▶ Material provided

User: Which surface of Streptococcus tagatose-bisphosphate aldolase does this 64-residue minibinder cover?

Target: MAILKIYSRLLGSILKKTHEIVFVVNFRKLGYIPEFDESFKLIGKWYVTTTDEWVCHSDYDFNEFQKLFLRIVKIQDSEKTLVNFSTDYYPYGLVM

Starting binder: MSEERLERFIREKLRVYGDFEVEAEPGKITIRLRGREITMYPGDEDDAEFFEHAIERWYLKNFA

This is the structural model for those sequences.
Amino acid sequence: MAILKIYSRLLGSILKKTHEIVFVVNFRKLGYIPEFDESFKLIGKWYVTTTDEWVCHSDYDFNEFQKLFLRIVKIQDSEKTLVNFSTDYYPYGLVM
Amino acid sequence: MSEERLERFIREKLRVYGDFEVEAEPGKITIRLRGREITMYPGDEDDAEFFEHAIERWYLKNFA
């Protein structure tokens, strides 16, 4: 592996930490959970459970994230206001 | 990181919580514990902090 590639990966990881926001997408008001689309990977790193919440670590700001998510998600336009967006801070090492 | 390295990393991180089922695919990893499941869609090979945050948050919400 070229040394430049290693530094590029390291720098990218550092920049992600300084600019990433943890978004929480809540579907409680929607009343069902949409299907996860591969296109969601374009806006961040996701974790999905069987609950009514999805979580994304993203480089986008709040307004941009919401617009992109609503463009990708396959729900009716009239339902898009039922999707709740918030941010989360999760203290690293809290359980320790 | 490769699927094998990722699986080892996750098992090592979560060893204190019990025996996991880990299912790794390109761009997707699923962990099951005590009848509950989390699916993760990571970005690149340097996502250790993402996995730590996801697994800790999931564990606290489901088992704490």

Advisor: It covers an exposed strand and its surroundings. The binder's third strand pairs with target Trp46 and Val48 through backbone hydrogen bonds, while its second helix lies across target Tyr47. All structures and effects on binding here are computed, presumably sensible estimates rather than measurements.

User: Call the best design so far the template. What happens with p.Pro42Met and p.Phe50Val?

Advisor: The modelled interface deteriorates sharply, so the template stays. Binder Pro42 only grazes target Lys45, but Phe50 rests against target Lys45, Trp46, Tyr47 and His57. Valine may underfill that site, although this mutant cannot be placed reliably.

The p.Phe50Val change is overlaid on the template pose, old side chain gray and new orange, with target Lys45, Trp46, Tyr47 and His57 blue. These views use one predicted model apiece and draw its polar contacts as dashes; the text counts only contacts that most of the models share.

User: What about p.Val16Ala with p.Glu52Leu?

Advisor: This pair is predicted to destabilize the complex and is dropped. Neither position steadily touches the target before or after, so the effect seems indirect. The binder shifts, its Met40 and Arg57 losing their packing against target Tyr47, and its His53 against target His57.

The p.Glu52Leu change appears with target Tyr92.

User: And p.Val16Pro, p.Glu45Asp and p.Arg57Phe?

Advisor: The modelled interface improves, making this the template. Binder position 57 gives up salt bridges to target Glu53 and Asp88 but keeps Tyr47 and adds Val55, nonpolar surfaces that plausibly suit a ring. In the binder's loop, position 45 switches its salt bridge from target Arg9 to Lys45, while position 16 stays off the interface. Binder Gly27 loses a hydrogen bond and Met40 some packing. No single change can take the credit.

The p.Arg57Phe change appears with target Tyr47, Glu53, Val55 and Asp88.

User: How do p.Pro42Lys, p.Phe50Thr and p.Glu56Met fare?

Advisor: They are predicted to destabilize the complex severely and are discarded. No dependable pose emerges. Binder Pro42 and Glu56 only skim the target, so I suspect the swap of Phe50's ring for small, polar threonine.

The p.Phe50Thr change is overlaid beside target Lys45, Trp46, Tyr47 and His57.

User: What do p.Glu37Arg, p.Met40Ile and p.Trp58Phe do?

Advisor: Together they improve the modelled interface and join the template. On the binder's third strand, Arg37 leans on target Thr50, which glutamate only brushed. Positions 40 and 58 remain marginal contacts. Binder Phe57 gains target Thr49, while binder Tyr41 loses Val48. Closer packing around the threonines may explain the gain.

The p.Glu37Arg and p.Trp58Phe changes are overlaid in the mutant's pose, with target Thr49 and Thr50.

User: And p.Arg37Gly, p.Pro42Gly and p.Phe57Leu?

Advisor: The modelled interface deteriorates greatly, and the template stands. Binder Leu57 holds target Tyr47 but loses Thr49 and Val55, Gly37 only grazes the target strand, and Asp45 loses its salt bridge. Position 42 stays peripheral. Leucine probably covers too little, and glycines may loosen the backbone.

--

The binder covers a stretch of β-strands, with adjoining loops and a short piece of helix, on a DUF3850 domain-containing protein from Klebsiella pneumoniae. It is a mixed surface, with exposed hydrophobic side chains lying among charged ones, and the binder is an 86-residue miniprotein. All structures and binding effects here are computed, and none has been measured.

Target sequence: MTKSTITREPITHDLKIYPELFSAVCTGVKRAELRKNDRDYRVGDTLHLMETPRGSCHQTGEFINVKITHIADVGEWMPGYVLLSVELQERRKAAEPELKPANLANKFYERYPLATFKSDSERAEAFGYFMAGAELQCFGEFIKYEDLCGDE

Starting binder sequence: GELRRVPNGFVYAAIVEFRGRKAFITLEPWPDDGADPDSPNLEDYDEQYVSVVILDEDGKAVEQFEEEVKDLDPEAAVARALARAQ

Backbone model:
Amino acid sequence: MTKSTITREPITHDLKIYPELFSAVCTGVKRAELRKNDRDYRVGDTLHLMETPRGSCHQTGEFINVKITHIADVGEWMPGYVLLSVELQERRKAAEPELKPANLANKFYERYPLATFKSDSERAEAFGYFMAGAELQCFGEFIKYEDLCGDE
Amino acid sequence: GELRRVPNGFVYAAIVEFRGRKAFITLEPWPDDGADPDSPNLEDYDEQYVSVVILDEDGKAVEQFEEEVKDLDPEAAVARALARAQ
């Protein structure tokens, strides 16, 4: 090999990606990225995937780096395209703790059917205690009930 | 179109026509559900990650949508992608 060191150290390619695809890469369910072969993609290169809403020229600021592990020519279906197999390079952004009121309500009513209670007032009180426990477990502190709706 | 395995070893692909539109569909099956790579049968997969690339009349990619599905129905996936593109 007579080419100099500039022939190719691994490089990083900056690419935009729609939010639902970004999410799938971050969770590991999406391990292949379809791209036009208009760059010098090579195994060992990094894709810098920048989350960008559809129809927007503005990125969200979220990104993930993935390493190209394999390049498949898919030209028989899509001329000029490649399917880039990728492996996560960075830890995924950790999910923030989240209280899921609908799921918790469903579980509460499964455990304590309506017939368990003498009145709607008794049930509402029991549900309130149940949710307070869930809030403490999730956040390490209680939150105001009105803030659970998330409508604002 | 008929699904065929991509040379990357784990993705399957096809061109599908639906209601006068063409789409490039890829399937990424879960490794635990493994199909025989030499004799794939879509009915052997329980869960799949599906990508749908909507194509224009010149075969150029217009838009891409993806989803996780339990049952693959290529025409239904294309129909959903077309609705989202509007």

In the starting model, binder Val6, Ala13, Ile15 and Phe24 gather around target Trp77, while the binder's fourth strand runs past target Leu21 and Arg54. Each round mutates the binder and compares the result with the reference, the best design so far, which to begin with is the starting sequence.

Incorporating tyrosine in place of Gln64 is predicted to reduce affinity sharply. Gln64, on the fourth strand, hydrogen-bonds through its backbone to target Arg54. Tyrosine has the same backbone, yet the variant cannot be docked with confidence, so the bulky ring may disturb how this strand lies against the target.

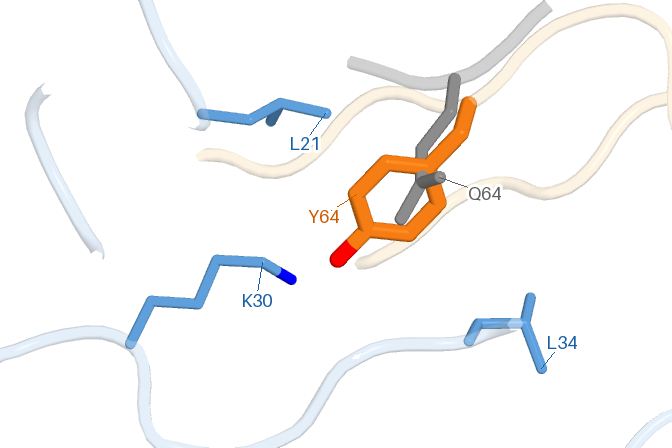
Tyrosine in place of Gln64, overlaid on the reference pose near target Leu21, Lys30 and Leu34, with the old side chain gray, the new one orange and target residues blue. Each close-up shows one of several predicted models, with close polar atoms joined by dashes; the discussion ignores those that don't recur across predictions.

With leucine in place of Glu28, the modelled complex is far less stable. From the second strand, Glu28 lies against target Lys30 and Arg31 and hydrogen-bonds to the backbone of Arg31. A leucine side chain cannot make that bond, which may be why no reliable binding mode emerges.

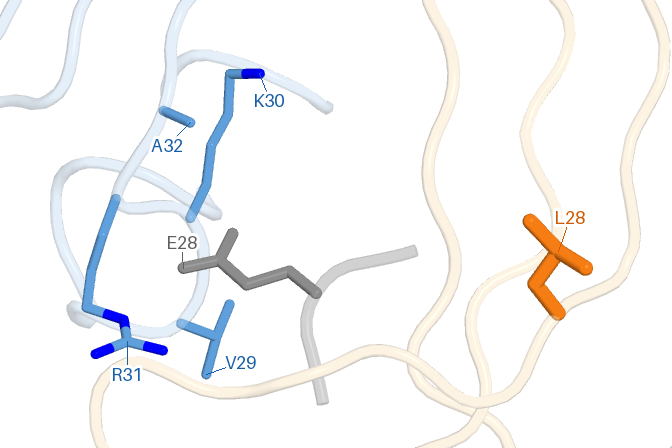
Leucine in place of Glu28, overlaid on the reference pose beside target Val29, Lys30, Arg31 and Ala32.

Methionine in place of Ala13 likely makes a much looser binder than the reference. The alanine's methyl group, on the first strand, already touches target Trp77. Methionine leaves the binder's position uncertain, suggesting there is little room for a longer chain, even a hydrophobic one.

▶ Exercise
Would you please return all lines of the data that include the word "best"?

▶ The answer
User: Call the best design so far the template. What happens with p.Pro42Met and p.Phe50Val?
In the starting model, binder Val6, Ala13, Ile15 and Phe24 gather around target Trp77, while the binder's fourth strand runs past target Leu21 and Arg54. Each round mutates the binder and compares the result with the reference, the best design so far, which to begin with is the starting sequence.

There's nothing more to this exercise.